*** Opening Supplied data ***

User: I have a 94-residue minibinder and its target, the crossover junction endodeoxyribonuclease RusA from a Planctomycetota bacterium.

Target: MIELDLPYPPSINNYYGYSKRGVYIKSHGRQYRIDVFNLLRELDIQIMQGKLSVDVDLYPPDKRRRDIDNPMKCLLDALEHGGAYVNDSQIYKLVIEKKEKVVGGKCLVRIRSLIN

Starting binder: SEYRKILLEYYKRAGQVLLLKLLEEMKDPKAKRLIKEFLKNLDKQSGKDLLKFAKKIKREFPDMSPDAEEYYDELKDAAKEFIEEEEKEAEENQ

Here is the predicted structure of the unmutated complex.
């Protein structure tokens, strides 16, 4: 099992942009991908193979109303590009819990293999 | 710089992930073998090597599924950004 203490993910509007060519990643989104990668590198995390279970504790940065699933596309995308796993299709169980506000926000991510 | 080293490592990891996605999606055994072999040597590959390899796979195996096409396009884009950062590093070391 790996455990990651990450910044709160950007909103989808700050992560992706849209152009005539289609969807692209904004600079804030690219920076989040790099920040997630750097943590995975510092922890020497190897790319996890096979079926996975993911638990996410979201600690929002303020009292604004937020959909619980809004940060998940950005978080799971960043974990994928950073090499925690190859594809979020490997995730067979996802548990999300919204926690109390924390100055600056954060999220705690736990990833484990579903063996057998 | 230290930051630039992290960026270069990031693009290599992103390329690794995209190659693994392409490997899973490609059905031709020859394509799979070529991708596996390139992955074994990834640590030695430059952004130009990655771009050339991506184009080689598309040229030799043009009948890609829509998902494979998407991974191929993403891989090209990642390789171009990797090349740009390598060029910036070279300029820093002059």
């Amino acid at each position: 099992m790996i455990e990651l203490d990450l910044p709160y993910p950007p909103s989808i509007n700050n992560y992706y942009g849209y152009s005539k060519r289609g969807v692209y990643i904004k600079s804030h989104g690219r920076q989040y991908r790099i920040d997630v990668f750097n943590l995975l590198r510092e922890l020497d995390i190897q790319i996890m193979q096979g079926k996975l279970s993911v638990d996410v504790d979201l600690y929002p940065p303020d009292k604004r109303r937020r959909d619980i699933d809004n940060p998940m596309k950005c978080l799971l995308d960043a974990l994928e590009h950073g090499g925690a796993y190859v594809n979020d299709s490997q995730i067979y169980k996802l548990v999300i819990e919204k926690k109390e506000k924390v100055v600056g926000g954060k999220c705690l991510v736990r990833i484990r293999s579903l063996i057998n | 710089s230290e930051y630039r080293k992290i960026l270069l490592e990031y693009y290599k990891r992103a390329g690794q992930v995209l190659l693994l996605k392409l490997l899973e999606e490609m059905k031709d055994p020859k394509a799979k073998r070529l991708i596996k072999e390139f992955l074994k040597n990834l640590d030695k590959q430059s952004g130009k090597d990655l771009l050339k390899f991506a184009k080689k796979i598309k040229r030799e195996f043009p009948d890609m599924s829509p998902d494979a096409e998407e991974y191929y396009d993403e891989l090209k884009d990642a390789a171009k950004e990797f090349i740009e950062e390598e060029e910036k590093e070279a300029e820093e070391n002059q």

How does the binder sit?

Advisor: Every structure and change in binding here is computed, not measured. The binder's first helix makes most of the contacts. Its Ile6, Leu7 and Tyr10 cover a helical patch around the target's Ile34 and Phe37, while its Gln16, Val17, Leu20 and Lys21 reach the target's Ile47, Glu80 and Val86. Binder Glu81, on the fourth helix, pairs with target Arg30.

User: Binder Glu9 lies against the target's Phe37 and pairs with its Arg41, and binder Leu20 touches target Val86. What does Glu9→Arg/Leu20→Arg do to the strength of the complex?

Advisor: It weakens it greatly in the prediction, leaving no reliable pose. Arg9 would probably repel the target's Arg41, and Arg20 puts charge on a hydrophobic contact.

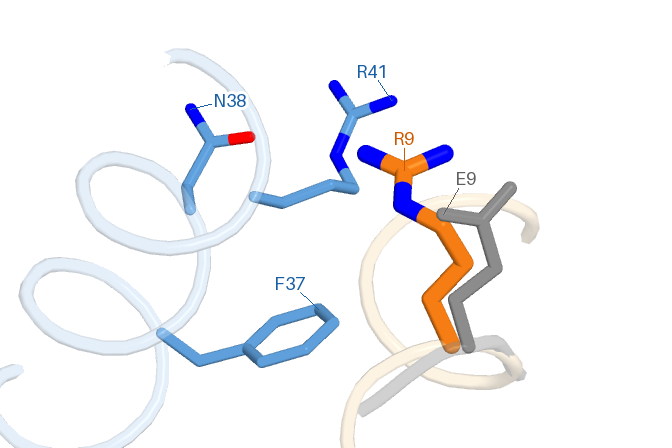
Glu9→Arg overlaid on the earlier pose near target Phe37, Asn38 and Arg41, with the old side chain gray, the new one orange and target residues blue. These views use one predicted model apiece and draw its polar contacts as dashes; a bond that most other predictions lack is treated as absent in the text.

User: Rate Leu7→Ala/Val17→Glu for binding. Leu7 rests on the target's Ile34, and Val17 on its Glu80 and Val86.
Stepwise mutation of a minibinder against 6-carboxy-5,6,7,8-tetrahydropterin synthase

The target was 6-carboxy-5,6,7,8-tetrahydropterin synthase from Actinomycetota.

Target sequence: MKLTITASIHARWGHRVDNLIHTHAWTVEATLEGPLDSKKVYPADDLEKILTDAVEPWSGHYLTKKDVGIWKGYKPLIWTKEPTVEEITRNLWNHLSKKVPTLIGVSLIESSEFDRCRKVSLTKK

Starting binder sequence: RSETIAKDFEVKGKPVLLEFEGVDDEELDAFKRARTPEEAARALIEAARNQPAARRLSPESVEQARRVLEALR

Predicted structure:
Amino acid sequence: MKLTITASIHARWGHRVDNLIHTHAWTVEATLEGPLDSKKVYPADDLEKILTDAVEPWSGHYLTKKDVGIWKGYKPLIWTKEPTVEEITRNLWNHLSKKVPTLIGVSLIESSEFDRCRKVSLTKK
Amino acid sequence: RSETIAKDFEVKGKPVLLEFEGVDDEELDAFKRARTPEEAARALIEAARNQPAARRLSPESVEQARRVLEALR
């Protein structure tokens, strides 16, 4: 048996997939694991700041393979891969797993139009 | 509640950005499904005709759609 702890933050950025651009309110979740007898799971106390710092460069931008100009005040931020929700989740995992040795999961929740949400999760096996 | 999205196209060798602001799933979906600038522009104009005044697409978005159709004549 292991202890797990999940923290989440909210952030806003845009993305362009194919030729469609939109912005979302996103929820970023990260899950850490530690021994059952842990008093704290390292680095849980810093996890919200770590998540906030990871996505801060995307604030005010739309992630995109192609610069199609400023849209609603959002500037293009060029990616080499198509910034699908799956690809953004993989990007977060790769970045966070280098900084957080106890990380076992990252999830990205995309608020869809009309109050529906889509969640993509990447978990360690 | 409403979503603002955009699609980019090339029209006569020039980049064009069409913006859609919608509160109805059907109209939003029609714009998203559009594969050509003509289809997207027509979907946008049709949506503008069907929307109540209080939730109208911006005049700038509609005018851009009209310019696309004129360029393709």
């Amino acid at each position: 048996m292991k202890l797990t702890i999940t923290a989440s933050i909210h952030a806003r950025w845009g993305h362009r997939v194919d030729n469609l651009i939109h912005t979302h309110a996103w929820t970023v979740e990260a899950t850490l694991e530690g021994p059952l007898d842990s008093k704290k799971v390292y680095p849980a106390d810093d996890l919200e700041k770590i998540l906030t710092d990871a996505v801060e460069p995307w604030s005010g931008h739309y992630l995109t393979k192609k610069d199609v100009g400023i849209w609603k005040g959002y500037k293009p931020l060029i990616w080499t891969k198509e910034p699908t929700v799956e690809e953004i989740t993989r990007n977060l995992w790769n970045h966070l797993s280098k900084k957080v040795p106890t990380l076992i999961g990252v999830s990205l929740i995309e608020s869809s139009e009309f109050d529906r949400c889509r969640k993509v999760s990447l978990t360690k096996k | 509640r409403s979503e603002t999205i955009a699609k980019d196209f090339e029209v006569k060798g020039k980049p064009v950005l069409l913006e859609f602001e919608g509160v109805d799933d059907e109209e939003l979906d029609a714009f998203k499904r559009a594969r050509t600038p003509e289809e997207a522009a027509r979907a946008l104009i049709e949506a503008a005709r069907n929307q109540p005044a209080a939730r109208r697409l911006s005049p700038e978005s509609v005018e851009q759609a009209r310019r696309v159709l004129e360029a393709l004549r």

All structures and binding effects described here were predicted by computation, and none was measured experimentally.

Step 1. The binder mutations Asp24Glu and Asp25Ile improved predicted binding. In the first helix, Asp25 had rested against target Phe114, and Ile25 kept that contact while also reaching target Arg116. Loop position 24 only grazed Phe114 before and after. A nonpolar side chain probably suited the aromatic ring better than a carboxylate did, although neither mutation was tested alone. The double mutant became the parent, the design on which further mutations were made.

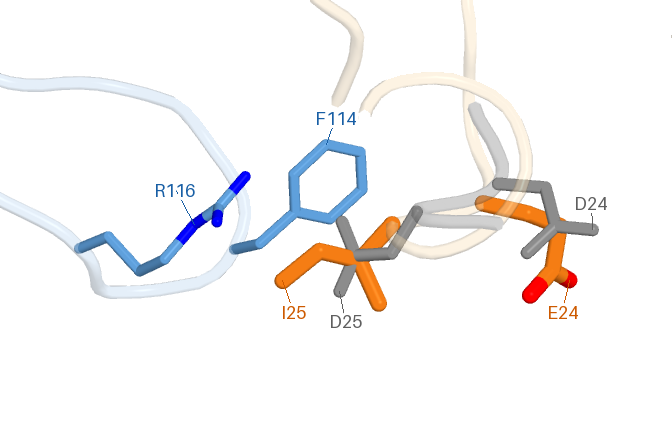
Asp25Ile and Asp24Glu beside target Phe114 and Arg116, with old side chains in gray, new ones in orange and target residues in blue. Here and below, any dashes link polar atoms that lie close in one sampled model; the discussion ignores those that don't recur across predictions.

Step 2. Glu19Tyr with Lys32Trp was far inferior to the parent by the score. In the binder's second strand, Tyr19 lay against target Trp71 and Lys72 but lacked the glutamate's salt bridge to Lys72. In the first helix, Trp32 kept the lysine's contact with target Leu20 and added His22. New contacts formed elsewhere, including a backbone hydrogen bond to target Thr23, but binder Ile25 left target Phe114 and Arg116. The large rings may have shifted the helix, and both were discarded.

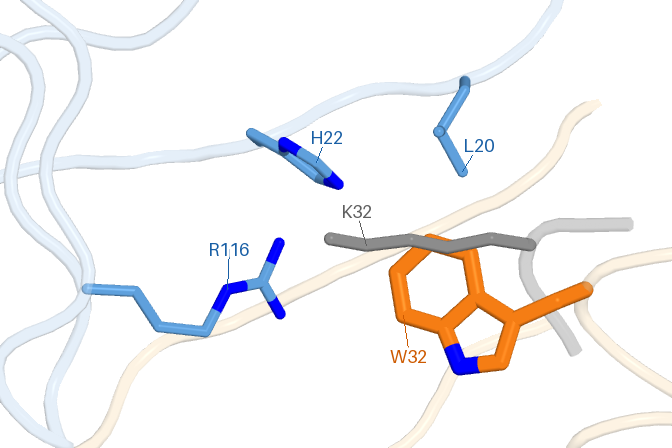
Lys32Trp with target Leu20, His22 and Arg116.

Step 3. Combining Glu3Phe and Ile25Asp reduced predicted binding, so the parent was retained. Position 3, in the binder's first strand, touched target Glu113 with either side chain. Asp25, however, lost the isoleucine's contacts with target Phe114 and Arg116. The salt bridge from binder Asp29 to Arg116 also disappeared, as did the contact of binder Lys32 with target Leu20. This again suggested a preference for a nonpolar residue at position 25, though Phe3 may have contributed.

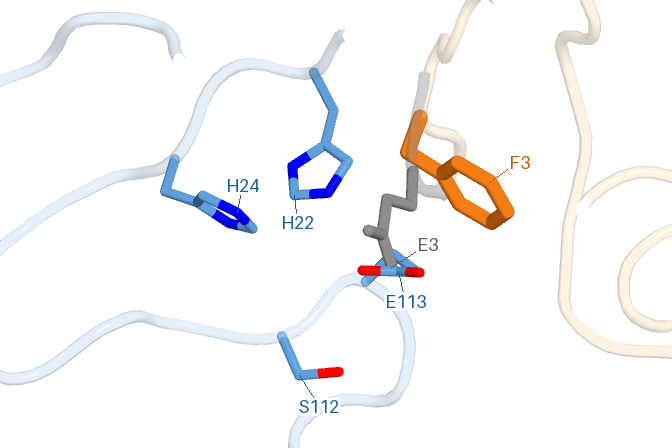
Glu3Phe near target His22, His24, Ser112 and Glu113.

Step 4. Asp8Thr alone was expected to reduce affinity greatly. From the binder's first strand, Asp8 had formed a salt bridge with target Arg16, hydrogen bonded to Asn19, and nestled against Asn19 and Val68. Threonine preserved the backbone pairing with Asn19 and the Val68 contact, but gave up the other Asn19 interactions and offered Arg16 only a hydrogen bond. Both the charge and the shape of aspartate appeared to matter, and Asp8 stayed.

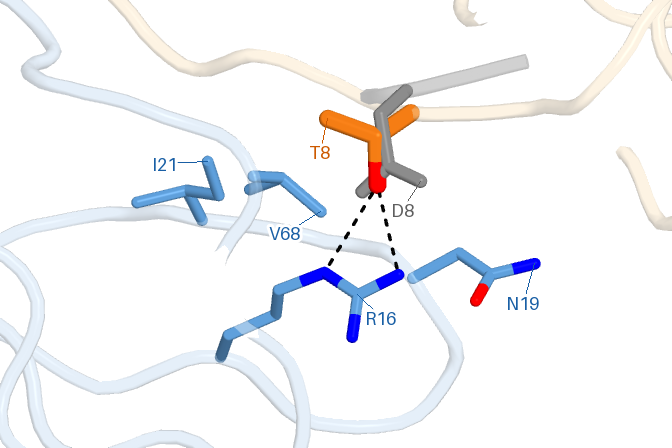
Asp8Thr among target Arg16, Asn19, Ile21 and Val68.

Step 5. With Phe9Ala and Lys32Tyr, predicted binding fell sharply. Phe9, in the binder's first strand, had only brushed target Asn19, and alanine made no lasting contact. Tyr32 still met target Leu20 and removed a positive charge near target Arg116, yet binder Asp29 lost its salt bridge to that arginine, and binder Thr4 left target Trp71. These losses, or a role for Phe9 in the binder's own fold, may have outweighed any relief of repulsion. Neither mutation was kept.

*** Closing Supplied data ***

### Exercise directions
Across the whole listing above, find every line with the string "complex" and copy it.

### Completed exercise
Here is the predicted structure of the unmutated complex.
User: Binder Glu9 lies against the target's Phe37 and pairs with its Arg41, and binder Leu20 touches target Val86. What does Glu9→Arg/Leu20→Arg do to the strength of the complex?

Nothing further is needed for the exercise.